Passione… E confermare noi stessi alla volontà di Dio…  Dal messaggio del papa alla nostra vita

Ogni anno, con l’inizio della Quaresima, si risveglia in me un senso di malessere, una ricerca di risposte a domande che non riesco a formulare chiaramente, ma che si possono ricondurre alla richiesta “Maestro, che devo fare di buono per ottenere la vita eterna?” (Mt 19,16).  Temo che la Pasqua arrivi e passi come un qualsiasi altro giorno, senza trasformarmi, senza convertirmi. Ho paura di perdere un’altra occasione, di lasciarmi sfuggire il regno ora “che è vicino”, “mentre si fa trovare” (Is 55,6-7).

La Chiesa mi indica la strada: preghiera elemosina, digiuno. Ma io so bene che posso partecipare agli incontri di preghiera senza riuscire a pregare; posso rispondere alle richieste di “elemosina” che varie associazioni ci propongono senza vivere la carità; posso persino digiunare senza… Senza che cosa?  Qual è lo scopo?  Perché queste pratiche mi aiutino, ho bisogno di scoprirne il valore e il senso.
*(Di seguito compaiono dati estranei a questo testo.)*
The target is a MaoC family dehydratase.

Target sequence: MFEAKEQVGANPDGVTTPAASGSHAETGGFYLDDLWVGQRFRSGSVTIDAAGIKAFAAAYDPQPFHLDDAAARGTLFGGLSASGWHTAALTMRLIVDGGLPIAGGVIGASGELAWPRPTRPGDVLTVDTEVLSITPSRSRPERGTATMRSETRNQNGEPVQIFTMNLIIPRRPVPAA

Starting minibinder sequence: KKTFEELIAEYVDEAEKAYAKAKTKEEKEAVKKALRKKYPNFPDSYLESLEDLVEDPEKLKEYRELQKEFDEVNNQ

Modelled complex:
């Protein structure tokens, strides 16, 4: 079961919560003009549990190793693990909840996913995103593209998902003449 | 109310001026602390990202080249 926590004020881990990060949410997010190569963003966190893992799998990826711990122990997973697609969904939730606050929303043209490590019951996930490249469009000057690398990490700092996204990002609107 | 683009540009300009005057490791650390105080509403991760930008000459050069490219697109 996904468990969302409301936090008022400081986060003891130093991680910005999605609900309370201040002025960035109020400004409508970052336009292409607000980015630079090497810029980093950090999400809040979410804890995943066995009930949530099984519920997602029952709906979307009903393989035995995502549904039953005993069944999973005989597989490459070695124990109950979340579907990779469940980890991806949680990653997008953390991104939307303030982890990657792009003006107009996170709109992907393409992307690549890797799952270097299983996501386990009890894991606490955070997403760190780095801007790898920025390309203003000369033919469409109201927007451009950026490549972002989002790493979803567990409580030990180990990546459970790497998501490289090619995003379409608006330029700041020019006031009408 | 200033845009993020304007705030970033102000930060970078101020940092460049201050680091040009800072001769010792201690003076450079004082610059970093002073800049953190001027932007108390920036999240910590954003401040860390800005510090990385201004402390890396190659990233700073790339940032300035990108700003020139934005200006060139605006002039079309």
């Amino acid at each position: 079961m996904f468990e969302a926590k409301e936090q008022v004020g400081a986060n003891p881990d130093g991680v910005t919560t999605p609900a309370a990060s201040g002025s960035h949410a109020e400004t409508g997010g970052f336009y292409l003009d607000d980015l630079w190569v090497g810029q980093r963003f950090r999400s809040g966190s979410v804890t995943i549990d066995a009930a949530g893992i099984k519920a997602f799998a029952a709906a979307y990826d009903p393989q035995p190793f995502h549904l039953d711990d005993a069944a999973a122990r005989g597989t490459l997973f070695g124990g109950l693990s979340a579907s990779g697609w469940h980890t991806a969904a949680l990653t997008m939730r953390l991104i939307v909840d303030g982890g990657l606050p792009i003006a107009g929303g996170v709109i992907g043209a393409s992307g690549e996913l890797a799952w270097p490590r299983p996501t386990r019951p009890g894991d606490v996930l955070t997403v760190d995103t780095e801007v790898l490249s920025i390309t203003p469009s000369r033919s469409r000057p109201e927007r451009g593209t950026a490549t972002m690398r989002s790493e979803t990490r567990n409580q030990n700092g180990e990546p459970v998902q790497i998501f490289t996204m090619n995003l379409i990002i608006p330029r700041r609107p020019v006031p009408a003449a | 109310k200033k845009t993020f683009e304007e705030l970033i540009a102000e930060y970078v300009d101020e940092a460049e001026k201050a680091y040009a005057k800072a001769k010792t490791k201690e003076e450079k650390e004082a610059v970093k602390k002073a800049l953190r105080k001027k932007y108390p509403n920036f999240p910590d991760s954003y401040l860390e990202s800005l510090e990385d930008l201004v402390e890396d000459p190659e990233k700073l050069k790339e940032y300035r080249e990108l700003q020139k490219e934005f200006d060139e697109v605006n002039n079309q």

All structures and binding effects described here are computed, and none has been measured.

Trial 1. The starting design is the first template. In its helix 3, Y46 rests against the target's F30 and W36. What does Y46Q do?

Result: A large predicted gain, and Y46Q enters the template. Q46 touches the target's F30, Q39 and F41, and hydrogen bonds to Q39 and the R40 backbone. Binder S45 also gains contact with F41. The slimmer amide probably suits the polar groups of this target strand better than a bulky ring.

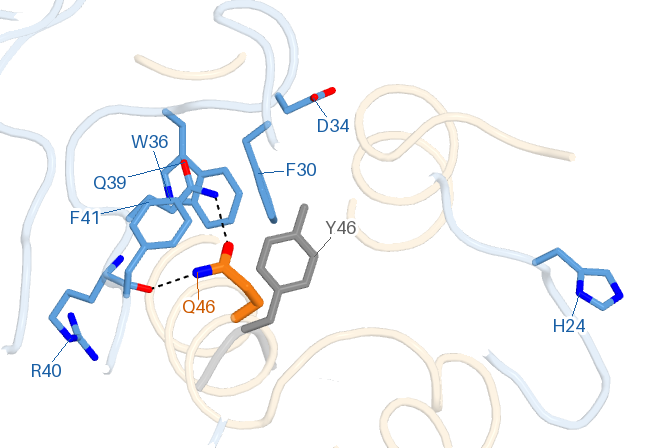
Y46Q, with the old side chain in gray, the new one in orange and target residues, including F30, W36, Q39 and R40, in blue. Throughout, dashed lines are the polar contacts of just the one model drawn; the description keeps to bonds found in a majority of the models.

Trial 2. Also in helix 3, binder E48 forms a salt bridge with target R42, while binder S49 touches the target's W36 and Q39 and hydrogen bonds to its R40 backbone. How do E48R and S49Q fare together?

Ecco l’occasione di soffermarmi sulla riflessione offertaci dal papa per comprendere il valore e il senso del digiuno.  Dice il papa: “conformare se stessi alla volontà di Dio”.   Digiunare quindi per ricordarmi che al centro non sono “io”, ma la Sua volontà.  Svuotarmi di me per far posto a Lui.  Ecco che il mio malessere trova una prima risposta: è la domanda che è sbagliata.  Non devo chiedermi “cosa posso fare”, ma cosa Dio vuole fare con me. Io devo “solo” svuotarmi di me per lasciar fare a Lui.
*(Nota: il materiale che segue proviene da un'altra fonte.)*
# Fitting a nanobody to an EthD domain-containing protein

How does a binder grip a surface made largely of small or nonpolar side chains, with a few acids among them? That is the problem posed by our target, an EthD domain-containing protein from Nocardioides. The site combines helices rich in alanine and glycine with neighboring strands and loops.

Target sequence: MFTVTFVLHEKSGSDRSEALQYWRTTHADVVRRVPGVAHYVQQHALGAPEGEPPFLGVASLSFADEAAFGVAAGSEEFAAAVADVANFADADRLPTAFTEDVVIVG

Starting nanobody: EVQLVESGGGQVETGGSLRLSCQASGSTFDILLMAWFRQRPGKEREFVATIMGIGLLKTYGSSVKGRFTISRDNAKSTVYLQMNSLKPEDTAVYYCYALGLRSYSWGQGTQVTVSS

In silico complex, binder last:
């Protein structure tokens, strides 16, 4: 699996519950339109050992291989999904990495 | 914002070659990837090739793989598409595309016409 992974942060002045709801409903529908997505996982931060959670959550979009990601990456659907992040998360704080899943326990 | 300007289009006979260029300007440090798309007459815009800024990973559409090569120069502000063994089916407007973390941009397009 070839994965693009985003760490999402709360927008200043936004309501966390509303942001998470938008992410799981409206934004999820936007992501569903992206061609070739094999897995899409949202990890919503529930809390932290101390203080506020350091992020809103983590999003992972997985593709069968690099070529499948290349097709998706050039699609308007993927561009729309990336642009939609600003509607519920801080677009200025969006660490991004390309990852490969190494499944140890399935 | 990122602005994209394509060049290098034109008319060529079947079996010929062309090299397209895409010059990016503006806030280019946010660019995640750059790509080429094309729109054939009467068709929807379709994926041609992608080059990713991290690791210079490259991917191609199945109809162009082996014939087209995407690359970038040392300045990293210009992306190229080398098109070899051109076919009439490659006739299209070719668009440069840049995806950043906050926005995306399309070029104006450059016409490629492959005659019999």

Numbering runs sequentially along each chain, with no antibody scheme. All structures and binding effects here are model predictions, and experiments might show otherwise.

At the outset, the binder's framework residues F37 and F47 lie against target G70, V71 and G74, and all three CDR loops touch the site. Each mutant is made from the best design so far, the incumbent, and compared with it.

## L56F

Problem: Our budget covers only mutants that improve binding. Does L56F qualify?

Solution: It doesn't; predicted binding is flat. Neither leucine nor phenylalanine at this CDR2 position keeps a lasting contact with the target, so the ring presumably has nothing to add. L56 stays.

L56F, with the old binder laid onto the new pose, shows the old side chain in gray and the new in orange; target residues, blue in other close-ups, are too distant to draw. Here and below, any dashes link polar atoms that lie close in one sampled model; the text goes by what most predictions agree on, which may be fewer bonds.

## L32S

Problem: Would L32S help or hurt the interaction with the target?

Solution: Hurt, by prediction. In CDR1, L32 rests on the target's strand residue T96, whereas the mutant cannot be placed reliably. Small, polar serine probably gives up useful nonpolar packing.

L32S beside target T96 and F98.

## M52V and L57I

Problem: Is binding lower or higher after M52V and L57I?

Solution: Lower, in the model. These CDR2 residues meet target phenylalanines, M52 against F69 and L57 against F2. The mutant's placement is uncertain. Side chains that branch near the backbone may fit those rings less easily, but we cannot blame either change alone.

Spesso mi ha colpito nel brano del Vangelo la precisazione che dopo il lungo digiuno “Gesù ebbe fame”.  Perché Matteo sottolinea qualcosa che può sembrare così ovvio? Questo mi aiuta a comprendere lo scopo del digiuno: riscoprire il deserto per provare la fame: fame di Dio, della sua Parola, della sua Tenerezza.  Insomma fame delle cose necessarie. Fame di comunione. Con Dio e con i fratelli.  Questa è la chiamata di cui parla il papa: “Vivere per Dio e per i fratelli”. Di più: vivere di Dio e dei fratelli. “Non di solo pane…”.
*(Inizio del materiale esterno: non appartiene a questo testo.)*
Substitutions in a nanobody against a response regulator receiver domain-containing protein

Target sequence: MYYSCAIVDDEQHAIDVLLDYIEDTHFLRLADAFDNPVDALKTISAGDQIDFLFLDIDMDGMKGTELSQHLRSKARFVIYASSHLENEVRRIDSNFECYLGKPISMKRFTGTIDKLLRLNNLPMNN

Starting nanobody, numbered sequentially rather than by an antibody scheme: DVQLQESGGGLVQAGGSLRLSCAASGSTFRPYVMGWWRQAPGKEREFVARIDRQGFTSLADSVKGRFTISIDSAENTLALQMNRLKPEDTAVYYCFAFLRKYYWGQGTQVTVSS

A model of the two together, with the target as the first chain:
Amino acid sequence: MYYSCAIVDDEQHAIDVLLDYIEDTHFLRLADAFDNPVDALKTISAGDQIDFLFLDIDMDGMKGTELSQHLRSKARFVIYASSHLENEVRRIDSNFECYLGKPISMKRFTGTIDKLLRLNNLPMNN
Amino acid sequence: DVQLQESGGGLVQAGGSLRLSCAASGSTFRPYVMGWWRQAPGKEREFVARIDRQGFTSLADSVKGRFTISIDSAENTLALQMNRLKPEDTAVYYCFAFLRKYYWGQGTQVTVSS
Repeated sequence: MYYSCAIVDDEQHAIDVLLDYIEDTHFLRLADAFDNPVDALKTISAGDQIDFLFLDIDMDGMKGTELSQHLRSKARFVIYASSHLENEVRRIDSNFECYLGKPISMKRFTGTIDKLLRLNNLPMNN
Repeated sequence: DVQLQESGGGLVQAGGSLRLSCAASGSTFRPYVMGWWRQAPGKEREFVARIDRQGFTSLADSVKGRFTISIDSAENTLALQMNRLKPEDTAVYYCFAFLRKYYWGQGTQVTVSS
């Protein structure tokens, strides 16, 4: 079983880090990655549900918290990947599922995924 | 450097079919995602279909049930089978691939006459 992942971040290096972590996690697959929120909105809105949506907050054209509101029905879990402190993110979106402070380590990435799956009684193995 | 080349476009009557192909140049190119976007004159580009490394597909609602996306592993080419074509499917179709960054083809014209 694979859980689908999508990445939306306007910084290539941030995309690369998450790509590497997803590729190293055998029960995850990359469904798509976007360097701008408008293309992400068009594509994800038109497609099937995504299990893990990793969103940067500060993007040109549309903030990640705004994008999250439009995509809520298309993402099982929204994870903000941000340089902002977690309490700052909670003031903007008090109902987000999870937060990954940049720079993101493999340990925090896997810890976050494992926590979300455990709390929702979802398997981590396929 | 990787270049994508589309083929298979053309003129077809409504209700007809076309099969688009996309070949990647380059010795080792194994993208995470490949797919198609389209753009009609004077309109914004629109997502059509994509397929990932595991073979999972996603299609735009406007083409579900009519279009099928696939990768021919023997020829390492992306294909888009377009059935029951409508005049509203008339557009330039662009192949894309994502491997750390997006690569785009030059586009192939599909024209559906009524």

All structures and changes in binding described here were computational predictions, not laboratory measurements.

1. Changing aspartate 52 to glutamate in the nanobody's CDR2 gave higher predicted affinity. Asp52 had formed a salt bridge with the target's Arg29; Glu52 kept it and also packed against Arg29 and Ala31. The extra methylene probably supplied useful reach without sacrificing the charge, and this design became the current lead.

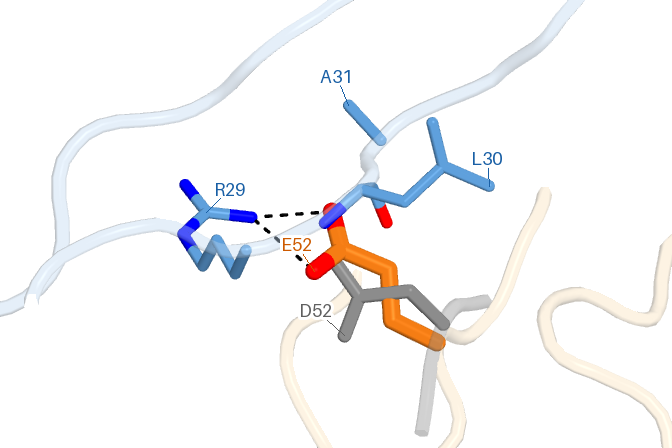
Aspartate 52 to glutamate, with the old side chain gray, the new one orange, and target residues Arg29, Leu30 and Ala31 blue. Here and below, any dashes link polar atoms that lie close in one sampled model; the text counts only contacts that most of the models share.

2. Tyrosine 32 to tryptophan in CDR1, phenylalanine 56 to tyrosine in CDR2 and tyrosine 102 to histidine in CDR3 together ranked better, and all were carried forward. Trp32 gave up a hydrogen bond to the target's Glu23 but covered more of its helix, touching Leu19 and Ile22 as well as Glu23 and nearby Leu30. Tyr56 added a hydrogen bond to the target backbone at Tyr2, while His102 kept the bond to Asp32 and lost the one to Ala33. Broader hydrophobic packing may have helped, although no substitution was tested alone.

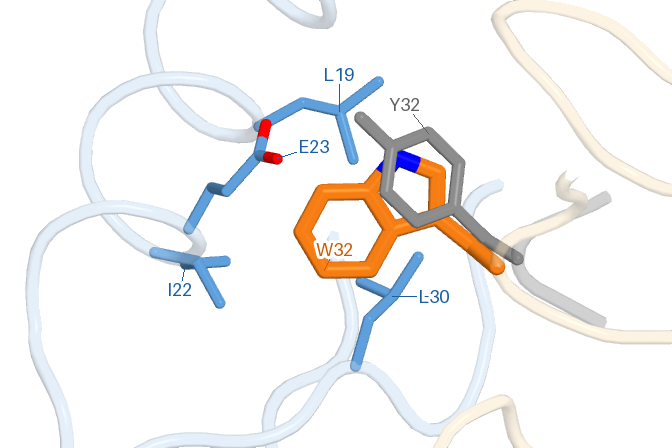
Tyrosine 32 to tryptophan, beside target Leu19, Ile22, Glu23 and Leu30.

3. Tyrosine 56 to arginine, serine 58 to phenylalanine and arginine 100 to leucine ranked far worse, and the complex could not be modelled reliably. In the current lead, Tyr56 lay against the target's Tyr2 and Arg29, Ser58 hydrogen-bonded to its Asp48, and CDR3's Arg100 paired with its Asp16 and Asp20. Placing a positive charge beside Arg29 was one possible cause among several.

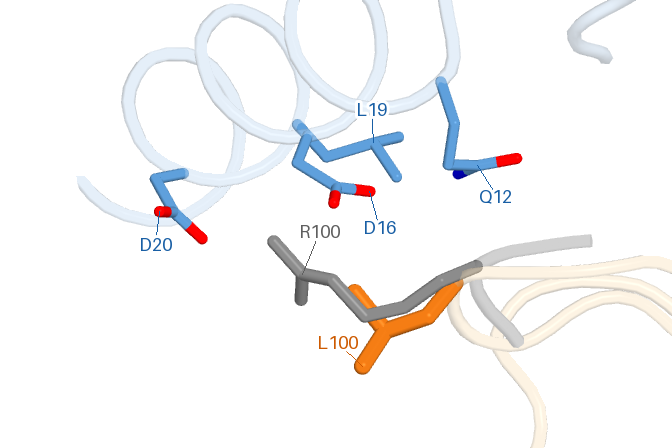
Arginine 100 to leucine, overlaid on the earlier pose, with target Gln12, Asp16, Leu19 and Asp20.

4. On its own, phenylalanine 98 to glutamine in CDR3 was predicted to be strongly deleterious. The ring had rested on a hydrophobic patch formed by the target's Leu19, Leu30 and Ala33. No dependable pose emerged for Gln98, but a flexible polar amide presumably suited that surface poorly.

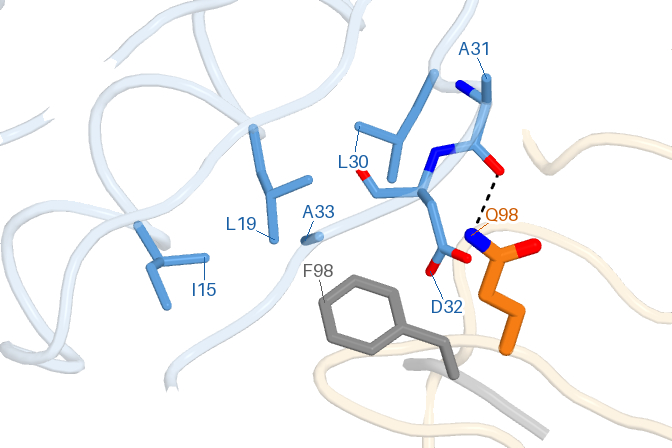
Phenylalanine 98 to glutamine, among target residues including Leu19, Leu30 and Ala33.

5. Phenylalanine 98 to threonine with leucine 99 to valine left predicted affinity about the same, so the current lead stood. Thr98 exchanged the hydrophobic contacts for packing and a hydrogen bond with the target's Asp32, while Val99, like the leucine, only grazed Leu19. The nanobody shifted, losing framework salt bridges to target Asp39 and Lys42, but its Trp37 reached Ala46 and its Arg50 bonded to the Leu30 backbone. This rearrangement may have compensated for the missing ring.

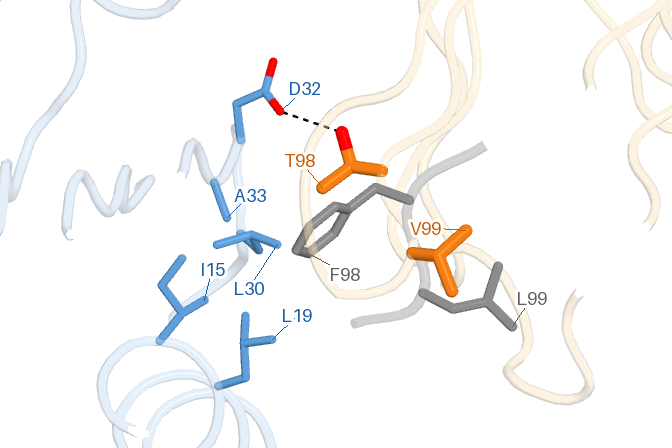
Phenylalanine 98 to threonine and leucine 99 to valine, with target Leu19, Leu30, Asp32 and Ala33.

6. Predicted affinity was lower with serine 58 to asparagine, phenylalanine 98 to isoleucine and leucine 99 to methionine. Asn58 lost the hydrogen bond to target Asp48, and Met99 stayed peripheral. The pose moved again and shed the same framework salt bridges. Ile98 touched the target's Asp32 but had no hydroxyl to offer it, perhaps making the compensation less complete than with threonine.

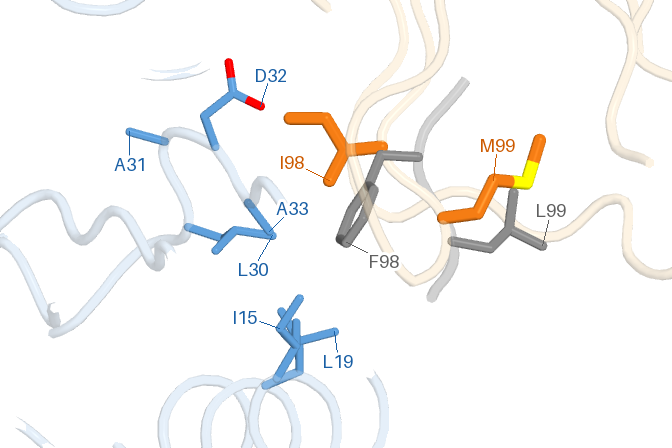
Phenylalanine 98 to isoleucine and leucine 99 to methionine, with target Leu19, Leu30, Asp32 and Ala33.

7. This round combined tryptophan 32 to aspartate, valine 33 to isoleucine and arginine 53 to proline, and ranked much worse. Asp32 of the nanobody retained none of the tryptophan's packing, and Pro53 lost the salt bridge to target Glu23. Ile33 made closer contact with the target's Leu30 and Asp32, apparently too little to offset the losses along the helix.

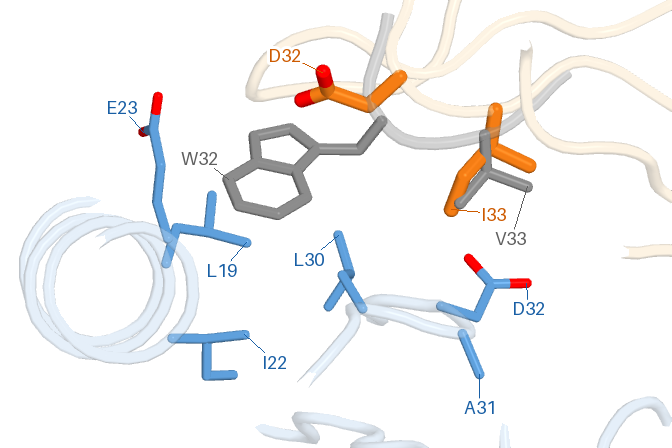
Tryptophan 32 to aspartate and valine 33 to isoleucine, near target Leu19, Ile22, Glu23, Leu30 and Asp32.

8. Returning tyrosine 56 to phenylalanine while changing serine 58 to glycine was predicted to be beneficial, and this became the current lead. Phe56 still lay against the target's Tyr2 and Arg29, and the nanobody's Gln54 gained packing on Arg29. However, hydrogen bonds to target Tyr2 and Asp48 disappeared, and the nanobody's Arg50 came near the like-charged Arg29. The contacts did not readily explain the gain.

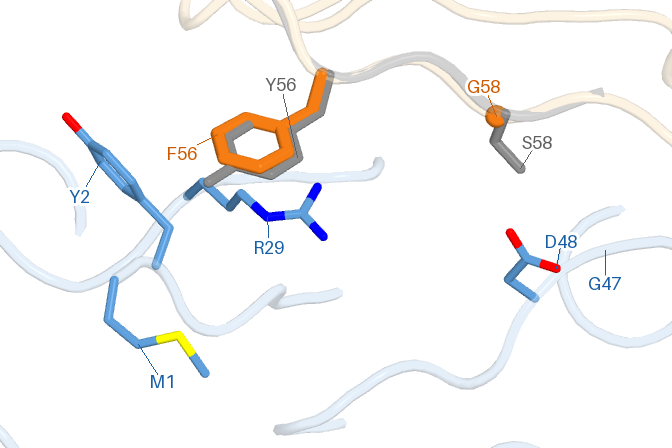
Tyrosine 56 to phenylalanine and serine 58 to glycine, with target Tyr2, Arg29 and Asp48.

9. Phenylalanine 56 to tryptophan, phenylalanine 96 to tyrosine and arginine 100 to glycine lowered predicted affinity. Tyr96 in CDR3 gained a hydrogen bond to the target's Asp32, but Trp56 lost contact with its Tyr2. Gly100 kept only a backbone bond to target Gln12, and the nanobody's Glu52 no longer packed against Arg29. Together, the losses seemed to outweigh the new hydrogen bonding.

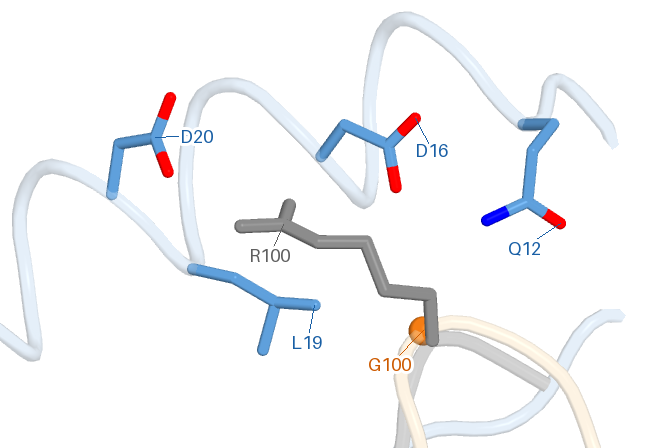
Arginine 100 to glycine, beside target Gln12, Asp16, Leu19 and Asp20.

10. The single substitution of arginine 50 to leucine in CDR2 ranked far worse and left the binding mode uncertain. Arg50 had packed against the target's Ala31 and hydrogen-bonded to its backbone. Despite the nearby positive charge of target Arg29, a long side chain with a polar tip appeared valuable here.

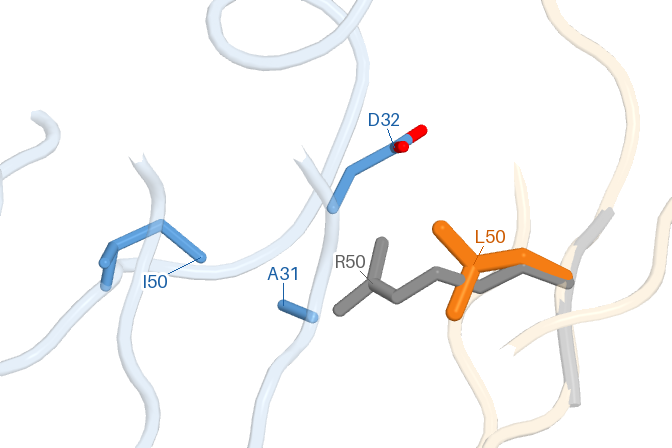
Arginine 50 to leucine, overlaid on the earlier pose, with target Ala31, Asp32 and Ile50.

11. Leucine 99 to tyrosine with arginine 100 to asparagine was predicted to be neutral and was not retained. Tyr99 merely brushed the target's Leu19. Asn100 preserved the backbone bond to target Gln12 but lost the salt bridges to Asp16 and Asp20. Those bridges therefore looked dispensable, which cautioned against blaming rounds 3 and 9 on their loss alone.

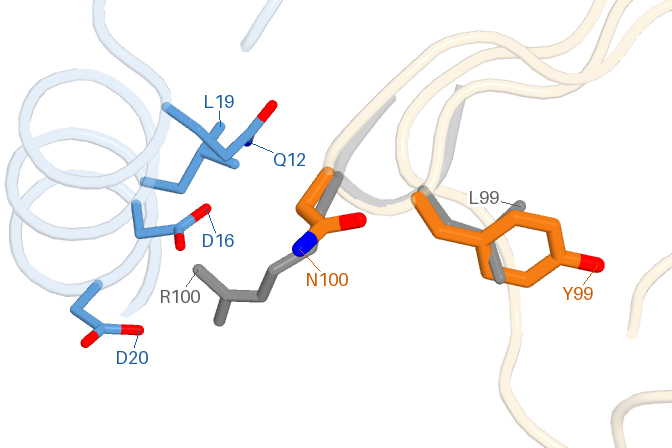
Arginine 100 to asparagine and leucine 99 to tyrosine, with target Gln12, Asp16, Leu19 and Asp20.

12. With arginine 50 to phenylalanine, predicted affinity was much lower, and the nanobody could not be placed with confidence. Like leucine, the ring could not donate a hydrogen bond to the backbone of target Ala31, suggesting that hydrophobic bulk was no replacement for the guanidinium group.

Ecco allora che il digiuno prende senso se mi spinge verso gli altri; se diventa condivisione del mio benessere e della loro fame; se mi apre all’accoglienza dei fratelli e mi spinge ad incontrare i loro bisogni e le loro aspirazioni.  “Fare di sé dono totale a Dio”: è un progetto troppo grande da realizzare. Se si è soli. Ma se diventa cammino comunitario, se si lascia che sia Dio ad agire…. E forse stavolta Pasqua segnerà la nostra conversione!